Pour comprendre ce que cela signifie, il faut d’abord définir ce qu’est un bassin versant. C’est une sorte de cuvette qui collecte l’eau : à partir d’un point donné sur une rivière, le bassin versant correspond à toute la surface d’où l’eau peut s’écouler jusqu’à ce point, en suivant le relief du terrain.
Plus un canal est long, plus le bassin versant s’allonge
D’après la loi de Hack, dans un réseau hydraulique, il existe une relation d’échelle entre la taille du bassin versant et la longueur du chenal principal : plus ce canal est long, plus le bassin s’étend.

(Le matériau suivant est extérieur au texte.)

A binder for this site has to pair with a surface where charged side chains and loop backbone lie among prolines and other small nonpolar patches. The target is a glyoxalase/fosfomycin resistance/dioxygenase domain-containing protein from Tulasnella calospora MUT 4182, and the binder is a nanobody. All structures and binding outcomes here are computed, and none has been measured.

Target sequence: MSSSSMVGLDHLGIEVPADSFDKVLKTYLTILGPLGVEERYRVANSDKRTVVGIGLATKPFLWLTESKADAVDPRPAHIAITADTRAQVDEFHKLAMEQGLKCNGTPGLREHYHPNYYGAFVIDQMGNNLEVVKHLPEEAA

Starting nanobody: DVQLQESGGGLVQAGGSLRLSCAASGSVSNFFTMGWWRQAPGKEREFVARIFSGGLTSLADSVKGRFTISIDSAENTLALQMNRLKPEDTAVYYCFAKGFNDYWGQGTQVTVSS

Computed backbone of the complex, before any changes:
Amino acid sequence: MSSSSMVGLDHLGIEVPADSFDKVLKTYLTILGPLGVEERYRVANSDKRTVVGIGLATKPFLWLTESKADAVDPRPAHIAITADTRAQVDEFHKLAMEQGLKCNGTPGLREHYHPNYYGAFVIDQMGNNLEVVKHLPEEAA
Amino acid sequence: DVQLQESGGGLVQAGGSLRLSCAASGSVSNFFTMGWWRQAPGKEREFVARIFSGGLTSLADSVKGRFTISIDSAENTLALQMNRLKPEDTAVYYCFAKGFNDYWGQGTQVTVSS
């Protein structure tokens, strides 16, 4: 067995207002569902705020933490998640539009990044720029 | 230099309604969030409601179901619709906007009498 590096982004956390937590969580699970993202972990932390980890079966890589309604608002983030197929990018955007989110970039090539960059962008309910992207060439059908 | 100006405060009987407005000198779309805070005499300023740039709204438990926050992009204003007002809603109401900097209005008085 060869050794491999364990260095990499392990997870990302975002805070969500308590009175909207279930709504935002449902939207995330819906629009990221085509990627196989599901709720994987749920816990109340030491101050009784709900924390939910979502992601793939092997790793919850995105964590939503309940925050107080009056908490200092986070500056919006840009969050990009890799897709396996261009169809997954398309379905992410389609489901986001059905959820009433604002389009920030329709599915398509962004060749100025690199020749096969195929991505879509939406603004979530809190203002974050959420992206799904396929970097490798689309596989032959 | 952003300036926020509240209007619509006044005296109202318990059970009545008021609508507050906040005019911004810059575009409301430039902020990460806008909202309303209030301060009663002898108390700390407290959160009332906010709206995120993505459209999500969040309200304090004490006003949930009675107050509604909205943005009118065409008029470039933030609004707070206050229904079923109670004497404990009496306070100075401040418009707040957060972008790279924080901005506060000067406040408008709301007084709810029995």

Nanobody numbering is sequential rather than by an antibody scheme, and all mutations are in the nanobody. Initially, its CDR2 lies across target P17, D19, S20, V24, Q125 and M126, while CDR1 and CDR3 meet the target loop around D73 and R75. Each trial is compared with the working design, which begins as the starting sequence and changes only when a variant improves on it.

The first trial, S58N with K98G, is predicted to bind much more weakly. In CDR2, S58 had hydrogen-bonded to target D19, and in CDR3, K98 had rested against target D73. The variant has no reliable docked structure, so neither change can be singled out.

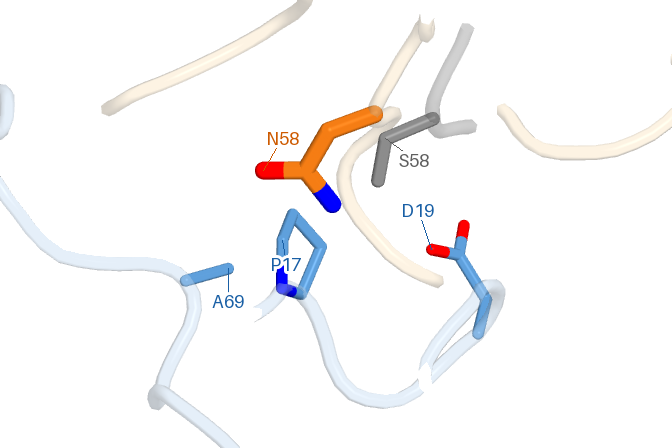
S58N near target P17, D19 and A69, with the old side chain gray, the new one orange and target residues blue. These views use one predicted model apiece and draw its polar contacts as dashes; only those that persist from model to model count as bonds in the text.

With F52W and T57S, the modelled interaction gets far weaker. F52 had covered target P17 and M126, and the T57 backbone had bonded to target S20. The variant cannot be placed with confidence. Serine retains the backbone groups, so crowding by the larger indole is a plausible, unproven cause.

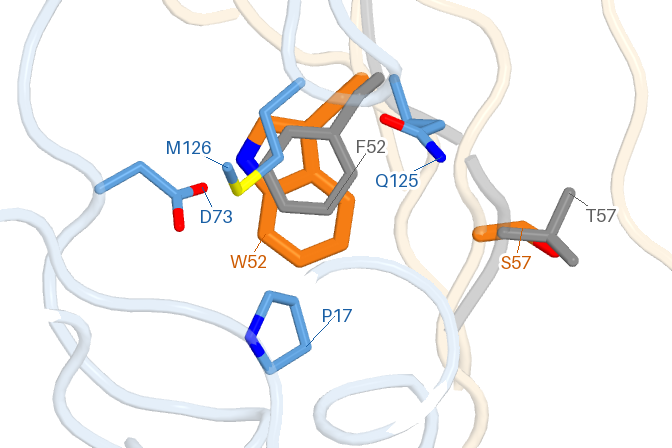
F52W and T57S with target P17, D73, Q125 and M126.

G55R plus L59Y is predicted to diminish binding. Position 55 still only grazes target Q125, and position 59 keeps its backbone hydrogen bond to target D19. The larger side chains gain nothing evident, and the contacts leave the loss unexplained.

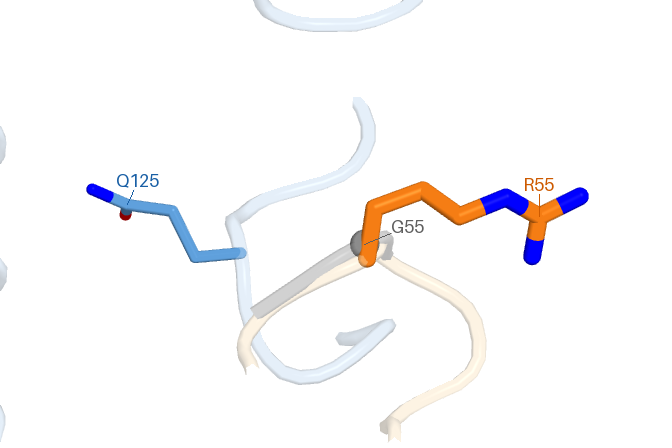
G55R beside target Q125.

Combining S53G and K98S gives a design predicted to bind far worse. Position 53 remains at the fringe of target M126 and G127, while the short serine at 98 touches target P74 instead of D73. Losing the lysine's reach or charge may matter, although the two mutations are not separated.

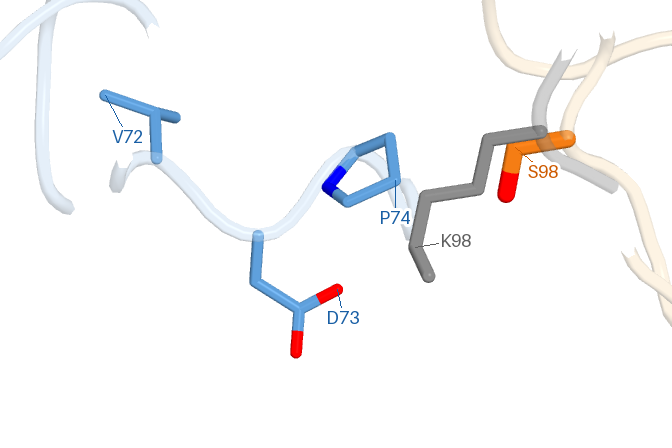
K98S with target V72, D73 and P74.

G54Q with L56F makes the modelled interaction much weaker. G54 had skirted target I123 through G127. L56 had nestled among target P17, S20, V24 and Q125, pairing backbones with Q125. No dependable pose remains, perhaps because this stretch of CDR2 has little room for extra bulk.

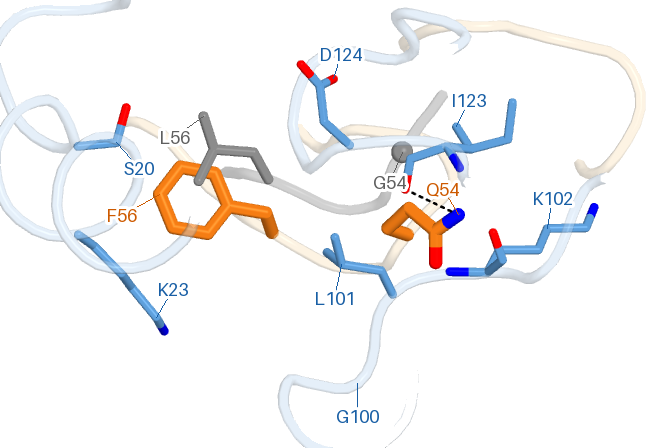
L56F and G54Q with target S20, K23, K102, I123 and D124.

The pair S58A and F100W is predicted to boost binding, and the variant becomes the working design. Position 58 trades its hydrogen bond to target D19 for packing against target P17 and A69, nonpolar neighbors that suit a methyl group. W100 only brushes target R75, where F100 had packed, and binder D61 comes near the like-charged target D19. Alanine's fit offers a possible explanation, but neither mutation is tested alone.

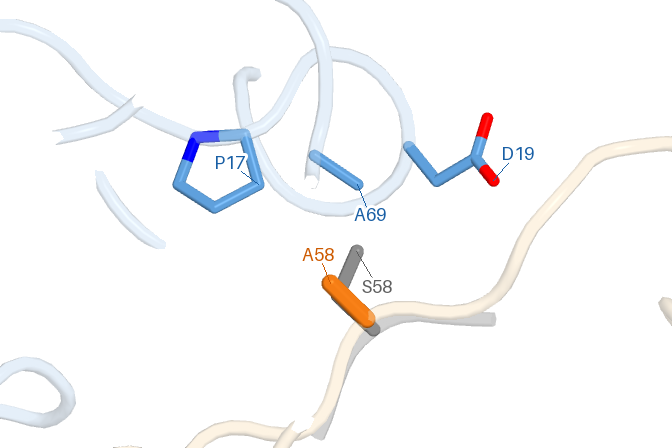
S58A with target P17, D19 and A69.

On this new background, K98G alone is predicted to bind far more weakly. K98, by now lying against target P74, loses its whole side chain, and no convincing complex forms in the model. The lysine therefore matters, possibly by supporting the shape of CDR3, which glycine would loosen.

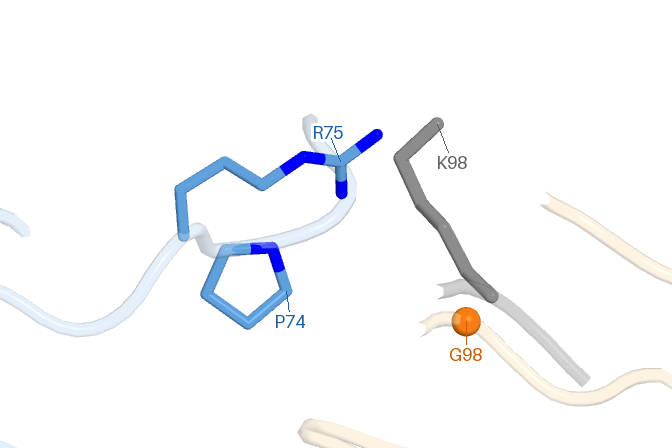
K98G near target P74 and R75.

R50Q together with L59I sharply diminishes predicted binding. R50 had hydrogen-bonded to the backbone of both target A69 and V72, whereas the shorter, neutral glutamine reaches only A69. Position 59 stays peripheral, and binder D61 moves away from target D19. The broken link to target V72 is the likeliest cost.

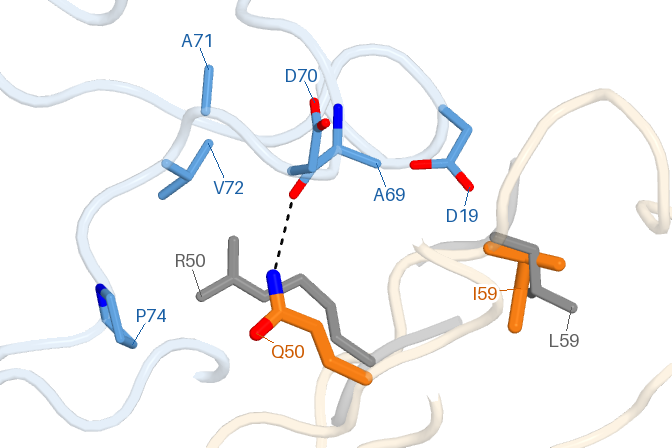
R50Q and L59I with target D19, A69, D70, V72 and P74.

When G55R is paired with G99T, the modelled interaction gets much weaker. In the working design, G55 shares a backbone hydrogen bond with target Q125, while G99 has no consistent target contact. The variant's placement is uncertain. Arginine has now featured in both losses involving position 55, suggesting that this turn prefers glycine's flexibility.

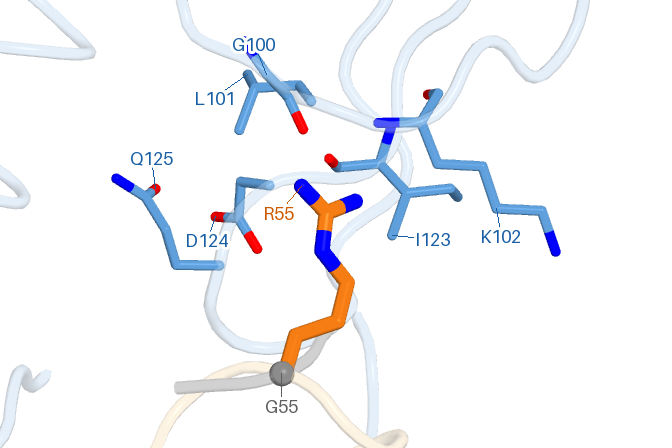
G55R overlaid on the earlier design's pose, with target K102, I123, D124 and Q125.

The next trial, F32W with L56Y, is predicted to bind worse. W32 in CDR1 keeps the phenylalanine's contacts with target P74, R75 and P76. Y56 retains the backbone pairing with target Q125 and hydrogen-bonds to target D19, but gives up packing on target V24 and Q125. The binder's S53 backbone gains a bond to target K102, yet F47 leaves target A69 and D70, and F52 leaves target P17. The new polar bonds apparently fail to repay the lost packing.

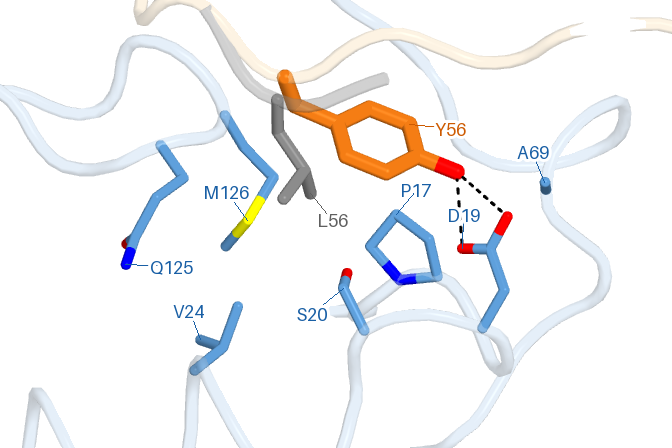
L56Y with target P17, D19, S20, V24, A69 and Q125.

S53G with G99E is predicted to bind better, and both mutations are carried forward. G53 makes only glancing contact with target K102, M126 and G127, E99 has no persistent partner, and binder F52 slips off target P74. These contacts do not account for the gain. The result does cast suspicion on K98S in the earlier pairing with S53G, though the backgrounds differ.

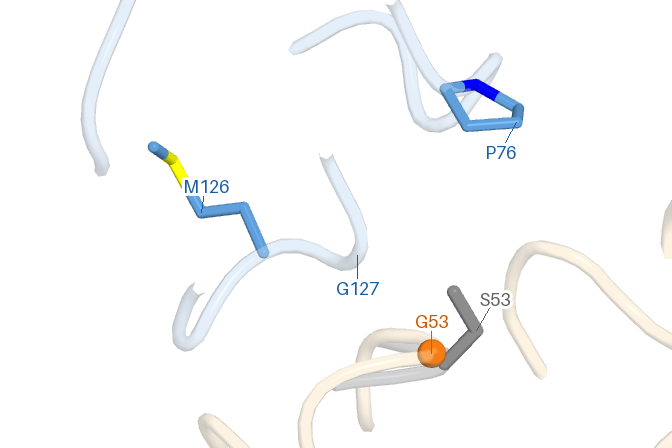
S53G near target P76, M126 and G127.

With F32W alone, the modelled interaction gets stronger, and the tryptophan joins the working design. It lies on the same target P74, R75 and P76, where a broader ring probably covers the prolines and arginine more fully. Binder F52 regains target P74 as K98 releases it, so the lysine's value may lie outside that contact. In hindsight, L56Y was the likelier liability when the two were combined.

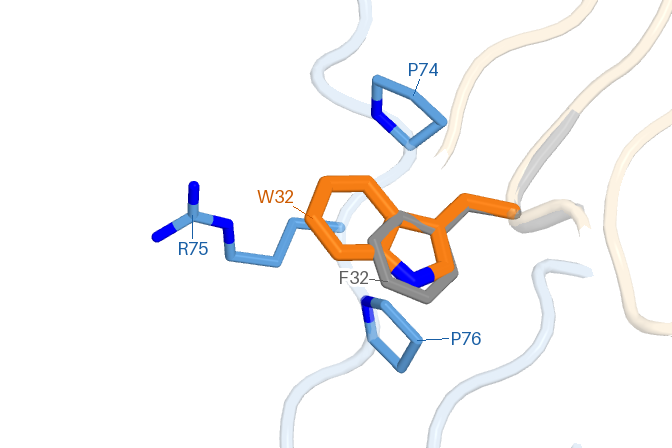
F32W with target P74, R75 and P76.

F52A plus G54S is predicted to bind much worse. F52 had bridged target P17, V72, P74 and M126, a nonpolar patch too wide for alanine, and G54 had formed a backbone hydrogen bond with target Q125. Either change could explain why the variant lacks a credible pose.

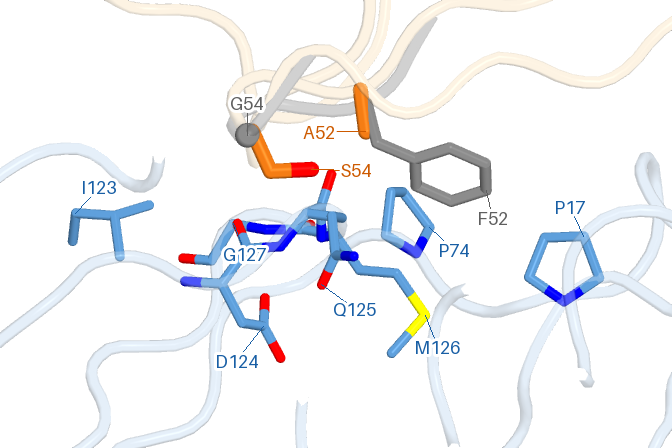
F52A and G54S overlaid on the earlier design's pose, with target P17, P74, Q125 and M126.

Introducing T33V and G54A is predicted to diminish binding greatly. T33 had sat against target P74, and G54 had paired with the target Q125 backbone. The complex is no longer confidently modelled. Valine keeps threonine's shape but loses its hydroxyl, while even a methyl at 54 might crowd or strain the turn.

Or, jusqu’ici, cette loi était appliquée aux réseaux convergents — ceux où les affluents se rejoignent vers un point central, l’exutoire. Les chercheurs ont ici montré qu’elle vaut aussi pour les deltas, qui fonctionnent à l’inverse : l’eau s’y disperse sur une surface plane, en une multitude de bras divergents.
La forme des deltas dépend de l’eau qu’ils collectent
L’équipe distingue deux grandes familles de deltas : les deltas confinés (comme le Mékong), qui suivent la loi de Hack — plus le chenal est long, plus la surface nourricière s’allonge — et les deltas composites, moins contraints, qui s’étalent autant en largeur qu’en longueur, s’éloignant de la loi.
La forme des deltas dépend de l’eau qu’ils collectent, ils sont donc étroitement liés au climat. Mieux comprendre comment ils s’organisent, c’est pouvoir retracer leur histoire — et, par extension, celle du climat qui les a façonnés.